Je veux bien parler de mes soucis, mais écouter les plaintes des autres NON !
Surtout si je suis partie prenante et que je suis mis en tort. C’est désagréable à entendre. Il est plus facile d’écouter les problèmes d’un ami dans lesquels je n’ai aucune responsabilité. C’est pourquoi il est si difficile de simplement mettre face à face des personnes qui ont des choses à se dire. Chacune pense sincèrement que parler du problème va seulement envenimer les choses ou au mieux cela ne servira à rien.
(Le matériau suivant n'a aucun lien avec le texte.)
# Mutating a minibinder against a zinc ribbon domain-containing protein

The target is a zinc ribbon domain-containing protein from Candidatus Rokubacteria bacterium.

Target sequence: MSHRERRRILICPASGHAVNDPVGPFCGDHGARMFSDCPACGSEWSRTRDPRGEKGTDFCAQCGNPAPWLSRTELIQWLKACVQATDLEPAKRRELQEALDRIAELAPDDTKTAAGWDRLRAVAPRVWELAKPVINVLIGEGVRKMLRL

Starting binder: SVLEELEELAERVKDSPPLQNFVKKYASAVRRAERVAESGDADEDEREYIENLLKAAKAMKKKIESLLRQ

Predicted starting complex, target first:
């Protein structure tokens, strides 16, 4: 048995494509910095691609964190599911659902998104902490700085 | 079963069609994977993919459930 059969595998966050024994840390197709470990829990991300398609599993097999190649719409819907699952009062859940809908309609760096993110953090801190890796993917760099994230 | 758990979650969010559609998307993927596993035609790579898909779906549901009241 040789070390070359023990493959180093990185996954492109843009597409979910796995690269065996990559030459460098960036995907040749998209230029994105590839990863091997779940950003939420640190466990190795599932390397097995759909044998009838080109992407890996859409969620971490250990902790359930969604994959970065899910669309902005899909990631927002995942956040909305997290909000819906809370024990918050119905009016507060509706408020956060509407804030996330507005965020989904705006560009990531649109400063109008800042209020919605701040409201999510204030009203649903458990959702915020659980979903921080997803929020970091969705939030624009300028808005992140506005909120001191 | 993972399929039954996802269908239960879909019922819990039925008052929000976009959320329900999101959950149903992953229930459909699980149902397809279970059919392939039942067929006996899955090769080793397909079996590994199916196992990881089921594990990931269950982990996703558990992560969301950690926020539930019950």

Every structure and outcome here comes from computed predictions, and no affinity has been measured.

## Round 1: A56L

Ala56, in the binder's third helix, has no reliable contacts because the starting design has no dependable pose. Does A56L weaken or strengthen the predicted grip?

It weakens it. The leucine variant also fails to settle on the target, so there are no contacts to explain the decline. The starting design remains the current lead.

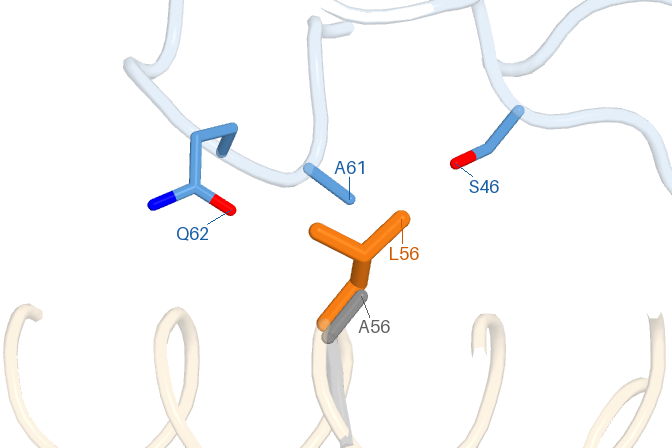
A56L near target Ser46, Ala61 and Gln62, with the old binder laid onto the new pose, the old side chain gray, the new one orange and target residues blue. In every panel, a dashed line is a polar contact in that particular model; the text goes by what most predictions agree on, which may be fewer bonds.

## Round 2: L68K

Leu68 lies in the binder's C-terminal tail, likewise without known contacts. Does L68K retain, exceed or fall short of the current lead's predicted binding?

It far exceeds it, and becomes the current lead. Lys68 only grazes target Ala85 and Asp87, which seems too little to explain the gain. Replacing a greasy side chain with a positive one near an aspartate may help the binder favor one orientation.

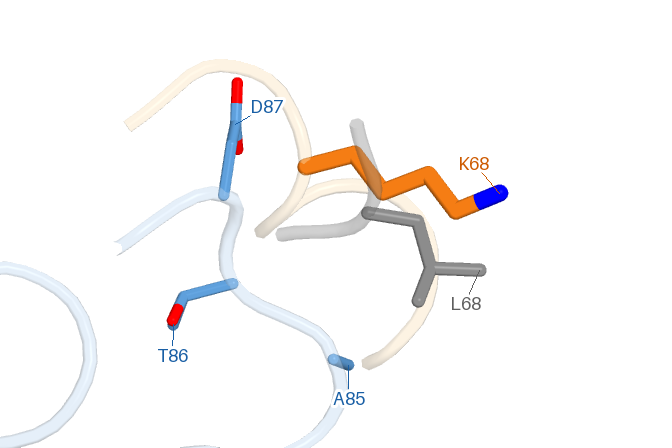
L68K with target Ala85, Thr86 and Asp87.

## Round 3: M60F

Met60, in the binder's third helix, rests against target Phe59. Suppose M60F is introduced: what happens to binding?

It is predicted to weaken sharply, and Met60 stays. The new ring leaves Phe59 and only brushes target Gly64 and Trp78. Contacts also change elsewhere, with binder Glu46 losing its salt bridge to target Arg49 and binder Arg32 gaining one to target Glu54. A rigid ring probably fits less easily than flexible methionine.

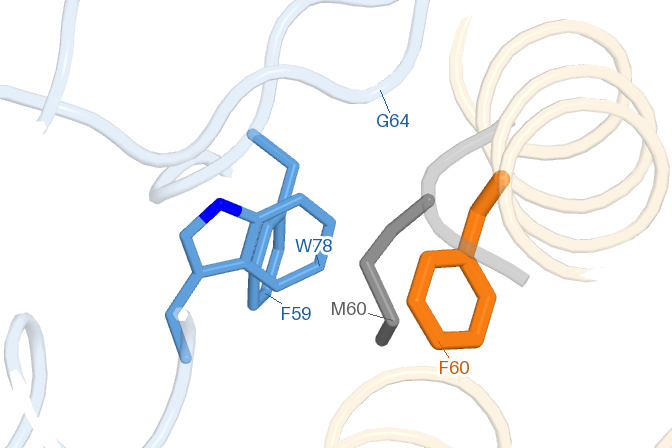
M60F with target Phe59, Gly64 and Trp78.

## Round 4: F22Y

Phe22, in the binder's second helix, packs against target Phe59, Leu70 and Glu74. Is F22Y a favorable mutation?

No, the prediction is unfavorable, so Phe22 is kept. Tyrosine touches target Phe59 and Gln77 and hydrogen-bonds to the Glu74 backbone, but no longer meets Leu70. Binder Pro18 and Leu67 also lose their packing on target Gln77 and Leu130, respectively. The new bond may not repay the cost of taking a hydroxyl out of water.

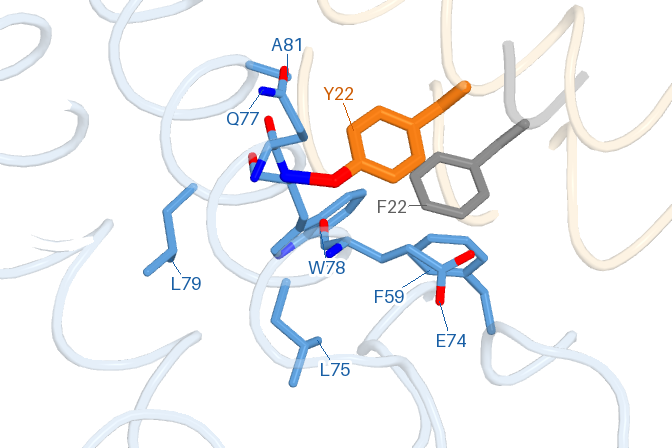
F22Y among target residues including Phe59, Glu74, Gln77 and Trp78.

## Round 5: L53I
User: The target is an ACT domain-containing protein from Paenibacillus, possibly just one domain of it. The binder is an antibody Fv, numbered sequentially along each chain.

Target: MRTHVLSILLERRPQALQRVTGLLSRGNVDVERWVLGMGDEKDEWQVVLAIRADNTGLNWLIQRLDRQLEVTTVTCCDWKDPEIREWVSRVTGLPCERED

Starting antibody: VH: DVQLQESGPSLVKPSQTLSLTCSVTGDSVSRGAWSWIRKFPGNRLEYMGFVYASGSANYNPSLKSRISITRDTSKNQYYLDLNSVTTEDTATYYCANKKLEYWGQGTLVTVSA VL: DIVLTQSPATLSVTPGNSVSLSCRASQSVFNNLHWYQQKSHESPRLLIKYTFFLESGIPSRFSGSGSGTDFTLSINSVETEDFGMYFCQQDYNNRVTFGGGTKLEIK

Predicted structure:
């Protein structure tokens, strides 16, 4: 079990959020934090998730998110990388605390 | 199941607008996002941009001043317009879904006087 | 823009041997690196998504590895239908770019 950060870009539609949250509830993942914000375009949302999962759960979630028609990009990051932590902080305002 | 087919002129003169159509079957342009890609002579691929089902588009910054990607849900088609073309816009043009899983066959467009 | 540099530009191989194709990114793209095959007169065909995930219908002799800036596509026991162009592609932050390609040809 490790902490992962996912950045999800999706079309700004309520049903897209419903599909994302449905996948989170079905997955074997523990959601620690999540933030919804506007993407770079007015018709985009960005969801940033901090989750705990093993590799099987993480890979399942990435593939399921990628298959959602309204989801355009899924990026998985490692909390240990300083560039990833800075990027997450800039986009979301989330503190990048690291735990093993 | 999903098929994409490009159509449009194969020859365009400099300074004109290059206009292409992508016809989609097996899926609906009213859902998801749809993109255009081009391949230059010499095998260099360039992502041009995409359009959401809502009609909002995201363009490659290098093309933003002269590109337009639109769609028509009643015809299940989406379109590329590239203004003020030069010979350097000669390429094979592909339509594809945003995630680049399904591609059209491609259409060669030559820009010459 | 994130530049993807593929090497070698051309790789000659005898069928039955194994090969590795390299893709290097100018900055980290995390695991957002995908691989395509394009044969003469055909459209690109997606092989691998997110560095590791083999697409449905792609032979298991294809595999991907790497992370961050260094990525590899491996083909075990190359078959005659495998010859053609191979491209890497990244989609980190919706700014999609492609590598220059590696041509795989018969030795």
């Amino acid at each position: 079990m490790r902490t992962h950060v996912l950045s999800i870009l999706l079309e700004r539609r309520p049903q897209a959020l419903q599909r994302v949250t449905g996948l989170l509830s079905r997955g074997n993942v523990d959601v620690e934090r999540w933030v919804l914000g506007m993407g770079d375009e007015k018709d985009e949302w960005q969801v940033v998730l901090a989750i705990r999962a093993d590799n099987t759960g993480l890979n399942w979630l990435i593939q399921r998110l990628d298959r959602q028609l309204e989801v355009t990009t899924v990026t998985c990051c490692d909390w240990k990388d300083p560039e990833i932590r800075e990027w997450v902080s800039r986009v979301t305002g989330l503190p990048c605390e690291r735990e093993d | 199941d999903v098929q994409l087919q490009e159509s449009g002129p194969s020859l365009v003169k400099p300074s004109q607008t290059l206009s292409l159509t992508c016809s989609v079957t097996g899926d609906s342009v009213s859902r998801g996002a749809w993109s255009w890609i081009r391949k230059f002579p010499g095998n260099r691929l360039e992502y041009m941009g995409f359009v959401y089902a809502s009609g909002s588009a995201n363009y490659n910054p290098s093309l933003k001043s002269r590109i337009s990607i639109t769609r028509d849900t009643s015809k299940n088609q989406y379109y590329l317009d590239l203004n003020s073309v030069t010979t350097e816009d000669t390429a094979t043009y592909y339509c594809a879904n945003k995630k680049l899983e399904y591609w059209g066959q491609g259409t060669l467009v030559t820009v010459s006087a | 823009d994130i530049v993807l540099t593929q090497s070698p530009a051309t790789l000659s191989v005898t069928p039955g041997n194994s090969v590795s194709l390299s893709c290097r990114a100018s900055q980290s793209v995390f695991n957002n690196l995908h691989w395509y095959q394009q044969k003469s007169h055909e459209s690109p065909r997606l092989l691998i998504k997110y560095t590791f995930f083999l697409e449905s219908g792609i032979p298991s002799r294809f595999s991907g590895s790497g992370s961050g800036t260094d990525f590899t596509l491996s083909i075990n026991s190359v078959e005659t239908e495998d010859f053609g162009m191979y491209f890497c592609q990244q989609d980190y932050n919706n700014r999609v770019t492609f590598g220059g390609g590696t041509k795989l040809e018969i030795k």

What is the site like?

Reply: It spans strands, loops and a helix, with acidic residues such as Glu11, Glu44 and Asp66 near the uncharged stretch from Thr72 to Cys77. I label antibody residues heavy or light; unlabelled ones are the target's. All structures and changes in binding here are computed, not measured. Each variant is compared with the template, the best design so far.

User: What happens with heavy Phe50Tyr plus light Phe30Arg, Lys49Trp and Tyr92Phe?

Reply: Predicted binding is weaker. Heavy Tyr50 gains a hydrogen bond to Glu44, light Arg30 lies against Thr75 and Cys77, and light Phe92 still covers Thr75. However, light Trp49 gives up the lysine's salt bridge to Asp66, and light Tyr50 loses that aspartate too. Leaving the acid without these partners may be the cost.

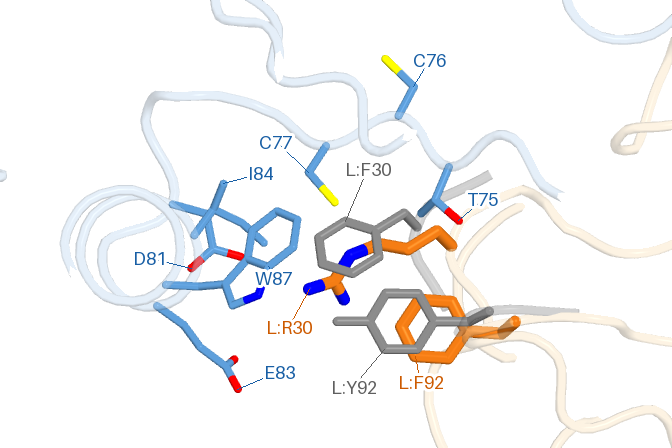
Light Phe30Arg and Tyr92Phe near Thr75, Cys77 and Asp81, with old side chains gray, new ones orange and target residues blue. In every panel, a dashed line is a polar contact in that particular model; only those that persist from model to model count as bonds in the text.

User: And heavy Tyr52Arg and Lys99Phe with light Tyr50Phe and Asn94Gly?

Savoir écouter est aussi important que savoir parler
Écouter, ce n’est pas rester silencieux en attendant que ça se passe. Dans une véritable écoute, il y a de l’attention portée à l’autre ainsi que de l’intérêt. Et lorsque je suis attentif et détendu les signes qui indiqueraient que je m’ennuie et que j’ai hâte que mon interlocuteur en finisse sont absents. L’autre sent que je l’écoute vraiment. Ce seul point permet de réduire rapidement la tension dans l’interaction et d’écourter la résolution du problème.
Si seulement mes collègues étaient tous comme Robert !
Maintenant imaginons un instant que je puisse parler à mes collègues comme à mon copain Robert, celui avec qui je décompresse à l’happy hour. L’ambiance au boulot serait bien meilleure. Mais nous l’avons vu, nous détestons être les récepteurs de protestations dont nous sommes peut-être la cause. Idéalement il faudrait pouvoir prendre du recul pour ne pas se sentir touché, un peu comme si j’étais le ” Robert ” de celui qui me parle. Et vice-versa, quand j’ai un problème avec un collègue, il se transforme momentanément en ” Robert ” (pas comme dans Wonder Woman, mais juste intérieurement). Alors il pourrait y avoir une écoute. Et donc communication.
Nous sommes tous, potentiellement, des ” Robert “
La bonne nouvelle c’est que je peux apprendre à rester neutre, détendu, sans attaquer pour me défendre ou serrer les fesses en prenant sur moi. Je peux apprendre à avoir l’attitude d’écoute sereine d’un ” Robert ” (pas le gros Robert, bien sûr, plutôt le genre Robert Redford, en plus jeune si vous voulez). Du coup je me lâcherai moins sur les bières le soir, m’évitant de devenir le gros Robert, et je dormirai mieux la nuit.
On nous apprend à parler, mais pas à écouter
Lorsqu’une personne est capable d’entendre les contrariétés d’une autre personne, comme si elle était tranquillement assise dans son lounge-bar préféré, c’est qu’elle maîtrise l’art de l’Écoute Centrée sur le Client (ECC). L’ECC peut être naturel, chez quelques rares personnes (que l’on aime côtoyer), ou apprise le plus souvent. L’Écoute Centrée sur le Client est basée sur l’approche centrée sur la personne de Carl Rogers.
C’est une approche humaniste de la personne où les jugements sont évités.